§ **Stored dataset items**
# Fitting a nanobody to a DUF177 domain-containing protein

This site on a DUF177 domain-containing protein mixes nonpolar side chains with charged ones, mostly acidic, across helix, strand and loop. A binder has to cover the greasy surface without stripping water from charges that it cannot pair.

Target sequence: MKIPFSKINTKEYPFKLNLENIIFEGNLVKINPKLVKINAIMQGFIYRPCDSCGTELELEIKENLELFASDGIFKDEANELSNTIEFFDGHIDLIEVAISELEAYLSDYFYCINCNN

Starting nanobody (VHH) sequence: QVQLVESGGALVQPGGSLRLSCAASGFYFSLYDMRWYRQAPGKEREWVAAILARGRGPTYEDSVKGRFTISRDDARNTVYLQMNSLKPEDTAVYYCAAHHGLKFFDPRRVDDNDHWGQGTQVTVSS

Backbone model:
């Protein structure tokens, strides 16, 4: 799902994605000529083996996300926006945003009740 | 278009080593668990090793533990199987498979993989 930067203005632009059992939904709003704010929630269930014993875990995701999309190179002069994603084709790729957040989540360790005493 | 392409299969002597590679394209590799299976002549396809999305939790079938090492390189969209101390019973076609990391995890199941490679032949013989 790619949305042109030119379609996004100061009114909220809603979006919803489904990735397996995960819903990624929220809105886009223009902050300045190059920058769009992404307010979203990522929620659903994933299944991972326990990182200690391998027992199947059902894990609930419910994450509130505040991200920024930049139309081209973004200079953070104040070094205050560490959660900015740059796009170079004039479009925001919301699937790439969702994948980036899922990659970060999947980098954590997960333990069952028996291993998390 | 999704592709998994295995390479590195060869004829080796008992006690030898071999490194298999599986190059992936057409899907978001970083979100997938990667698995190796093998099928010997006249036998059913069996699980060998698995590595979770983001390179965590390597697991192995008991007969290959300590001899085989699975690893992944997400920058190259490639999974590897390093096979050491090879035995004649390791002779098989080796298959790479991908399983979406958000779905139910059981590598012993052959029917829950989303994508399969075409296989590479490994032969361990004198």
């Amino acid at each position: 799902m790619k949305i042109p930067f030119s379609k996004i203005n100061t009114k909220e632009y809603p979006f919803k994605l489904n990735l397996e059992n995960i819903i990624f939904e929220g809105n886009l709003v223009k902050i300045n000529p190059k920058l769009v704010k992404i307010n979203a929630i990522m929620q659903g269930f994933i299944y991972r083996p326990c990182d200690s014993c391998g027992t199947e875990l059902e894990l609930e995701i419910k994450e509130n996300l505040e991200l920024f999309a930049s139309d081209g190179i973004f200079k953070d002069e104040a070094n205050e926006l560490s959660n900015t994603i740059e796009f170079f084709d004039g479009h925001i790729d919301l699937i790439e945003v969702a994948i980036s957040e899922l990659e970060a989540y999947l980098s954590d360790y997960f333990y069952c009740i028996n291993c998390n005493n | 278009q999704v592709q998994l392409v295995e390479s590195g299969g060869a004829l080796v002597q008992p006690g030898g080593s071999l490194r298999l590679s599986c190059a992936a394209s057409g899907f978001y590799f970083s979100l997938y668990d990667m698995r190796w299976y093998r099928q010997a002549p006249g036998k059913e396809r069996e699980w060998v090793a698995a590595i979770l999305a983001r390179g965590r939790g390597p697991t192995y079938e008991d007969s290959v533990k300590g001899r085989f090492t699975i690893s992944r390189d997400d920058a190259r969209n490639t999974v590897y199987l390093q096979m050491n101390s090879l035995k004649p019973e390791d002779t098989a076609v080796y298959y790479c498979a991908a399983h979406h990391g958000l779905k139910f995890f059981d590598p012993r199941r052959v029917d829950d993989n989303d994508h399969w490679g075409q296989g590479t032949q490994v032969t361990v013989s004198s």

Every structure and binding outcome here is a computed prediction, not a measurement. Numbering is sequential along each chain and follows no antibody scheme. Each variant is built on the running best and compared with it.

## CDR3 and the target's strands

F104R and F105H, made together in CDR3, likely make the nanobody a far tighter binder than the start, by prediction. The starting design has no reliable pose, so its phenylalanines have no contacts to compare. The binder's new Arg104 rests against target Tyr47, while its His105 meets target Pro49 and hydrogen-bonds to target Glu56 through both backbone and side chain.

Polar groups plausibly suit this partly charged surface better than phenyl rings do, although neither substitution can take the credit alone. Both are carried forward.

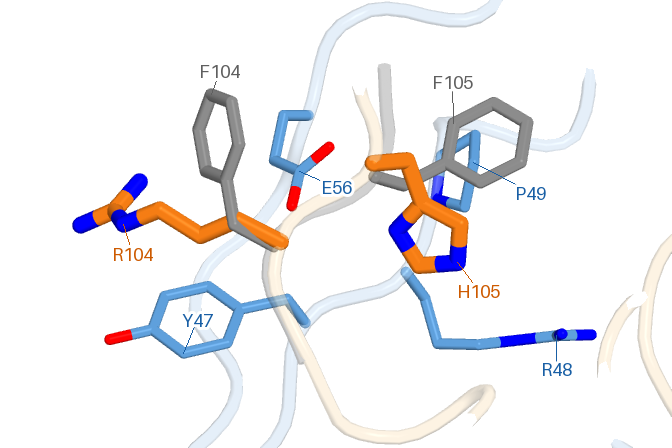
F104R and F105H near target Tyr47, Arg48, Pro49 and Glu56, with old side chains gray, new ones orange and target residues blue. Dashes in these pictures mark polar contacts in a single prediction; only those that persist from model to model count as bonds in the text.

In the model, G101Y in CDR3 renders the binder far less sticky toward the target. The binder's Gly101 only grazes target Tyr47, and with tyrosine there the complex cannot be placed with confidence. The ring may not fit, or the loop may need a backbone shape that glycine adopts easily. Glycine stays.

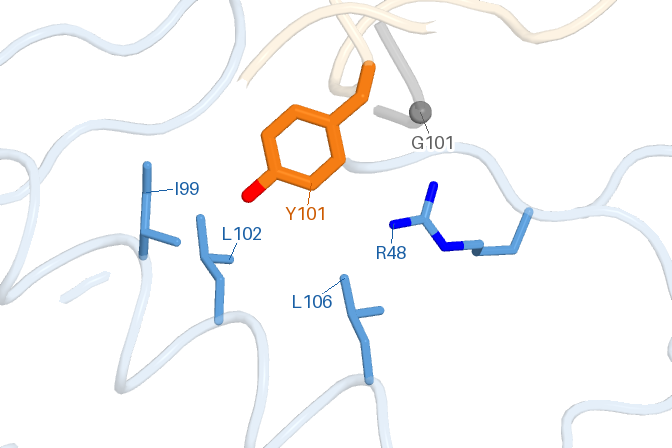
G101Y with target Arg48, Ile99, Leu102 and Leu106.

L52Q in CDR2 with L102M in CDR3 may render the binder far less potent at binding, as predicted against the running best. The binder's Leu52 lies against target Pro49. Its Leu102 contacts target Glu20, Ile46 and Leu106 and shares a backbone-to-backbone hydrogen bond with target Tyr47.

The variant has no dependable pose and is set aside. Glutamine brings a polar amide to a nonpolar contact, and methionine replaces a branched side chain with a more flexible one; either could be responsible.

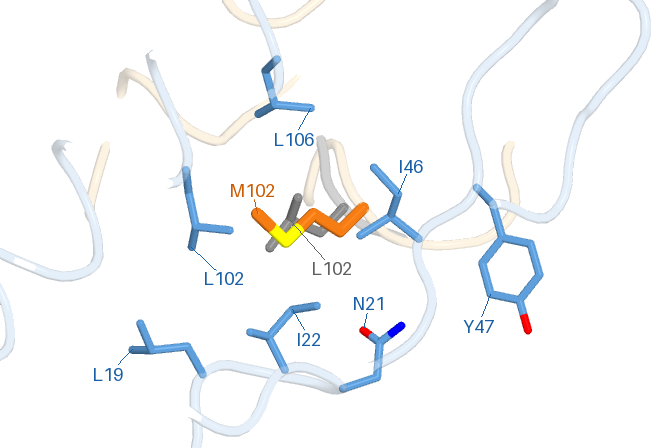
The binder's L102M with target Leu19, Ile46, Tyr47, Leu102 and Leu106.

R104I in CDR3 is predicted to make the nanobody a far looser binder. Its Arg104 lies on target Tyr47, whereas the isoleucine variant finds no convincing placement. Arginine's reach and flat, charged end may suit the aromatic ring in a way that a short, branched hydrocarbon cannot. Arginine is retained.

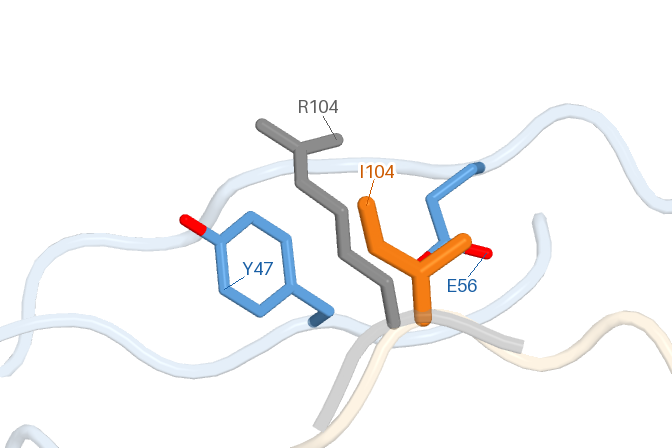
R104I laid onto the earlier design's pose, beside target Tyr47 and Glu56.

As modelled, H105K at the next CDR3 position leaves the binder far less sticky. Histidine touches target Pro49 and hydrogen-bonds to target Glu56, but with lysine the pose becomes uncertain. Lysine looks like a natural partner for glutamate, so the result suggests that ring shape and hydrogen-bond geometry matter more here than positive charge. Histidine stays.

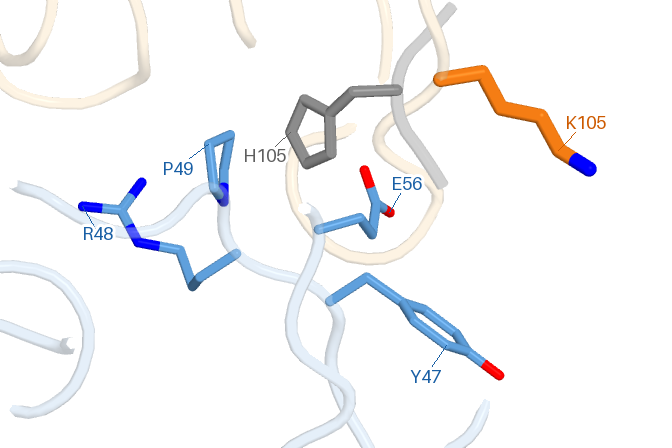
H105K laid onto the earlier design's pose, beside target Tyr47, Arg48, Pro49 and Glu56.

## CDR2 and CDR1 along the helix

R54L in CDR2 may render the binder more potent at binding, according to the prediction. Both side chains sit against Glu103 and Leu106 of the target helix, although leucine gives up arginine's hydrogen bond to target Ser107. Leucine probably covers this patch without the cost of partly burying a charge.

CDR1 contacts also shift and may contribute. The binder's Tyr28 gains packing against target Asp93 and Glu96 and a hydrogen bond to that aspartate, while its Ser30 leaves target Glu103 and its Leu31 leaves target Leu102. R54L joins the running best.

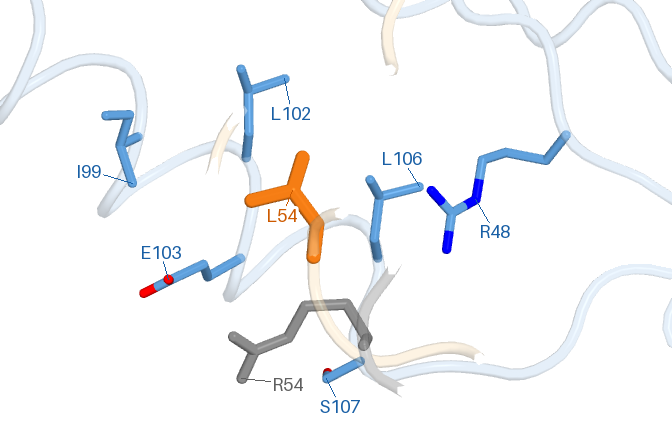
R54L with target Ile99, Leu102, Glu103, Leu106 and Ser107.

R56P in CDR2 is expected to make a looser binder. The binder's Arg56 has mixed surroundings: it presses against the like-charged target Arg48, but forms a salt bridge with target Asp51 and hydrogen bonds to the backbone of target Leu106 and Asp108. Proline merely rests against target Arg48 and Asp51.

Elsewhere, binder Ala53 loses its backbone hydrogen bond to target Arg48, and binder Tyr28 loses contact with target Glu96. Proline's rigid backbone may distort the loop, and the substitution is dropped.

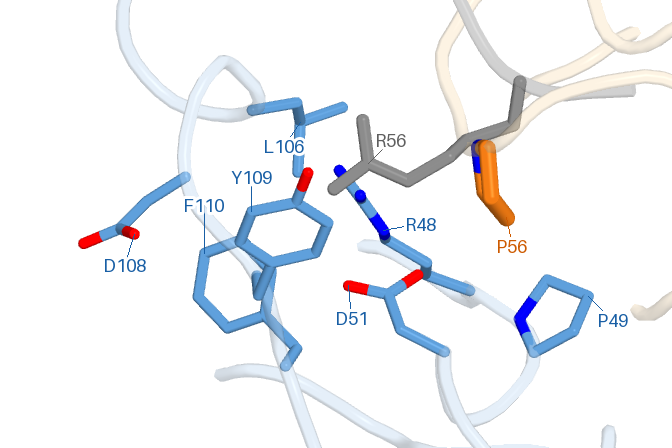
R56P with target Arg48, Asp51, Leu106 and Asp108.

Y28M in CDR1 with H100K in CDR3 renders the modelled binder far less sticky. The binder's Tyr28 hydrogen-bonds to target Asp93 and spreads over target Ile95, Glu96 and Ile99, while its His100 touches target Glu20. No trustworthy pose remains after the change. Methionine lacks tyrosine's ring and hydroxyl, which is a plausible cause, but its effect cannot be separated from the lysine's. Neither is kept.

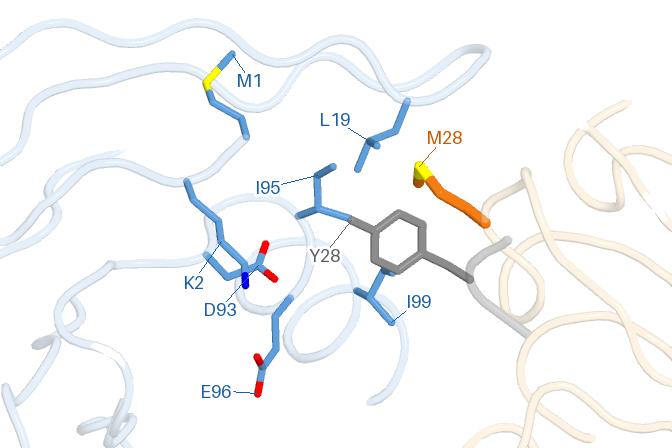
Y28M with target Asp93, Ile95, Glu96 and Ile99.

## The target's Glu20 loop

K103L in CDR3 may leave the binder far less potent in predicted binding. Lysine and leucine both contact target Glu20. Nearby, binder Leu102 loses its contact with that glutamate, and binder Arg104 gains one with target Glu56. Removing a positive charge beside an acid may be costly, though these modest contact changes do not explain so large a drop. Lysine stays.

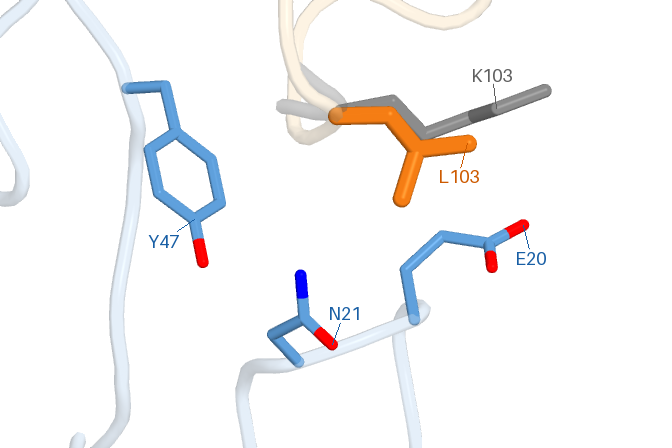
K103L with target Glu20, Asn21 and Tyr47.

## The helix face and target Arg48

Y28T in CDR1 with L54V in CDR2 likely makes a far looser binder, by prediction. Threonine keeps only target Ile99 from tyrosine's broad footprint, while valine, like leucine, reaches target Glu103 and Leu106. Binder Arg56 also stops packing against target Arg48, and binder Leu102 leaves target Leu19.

§ **WORK REQUEST**
Please make an exact copy of the lines above from the line with "H105K laid onto" through the line with "R54L in CDR2", both ends included.

§ **RESPONSE FOR THIS EXERCISE**
H105K laid onto the earlier design's pose, beside target Tyr47, Arg48, Pro49 and Glu56.

## CDR2 and CDR1 along the helix

R54L in CDR2 may render the binder more potent at binding, according to the prediction. Both side chains sit against Glu103 and Leu106 of the target helix, although leucine gives up arginine's hydrogen bond to target Ser107. Leucine probably covers this patch without the cost of partly burying a charge.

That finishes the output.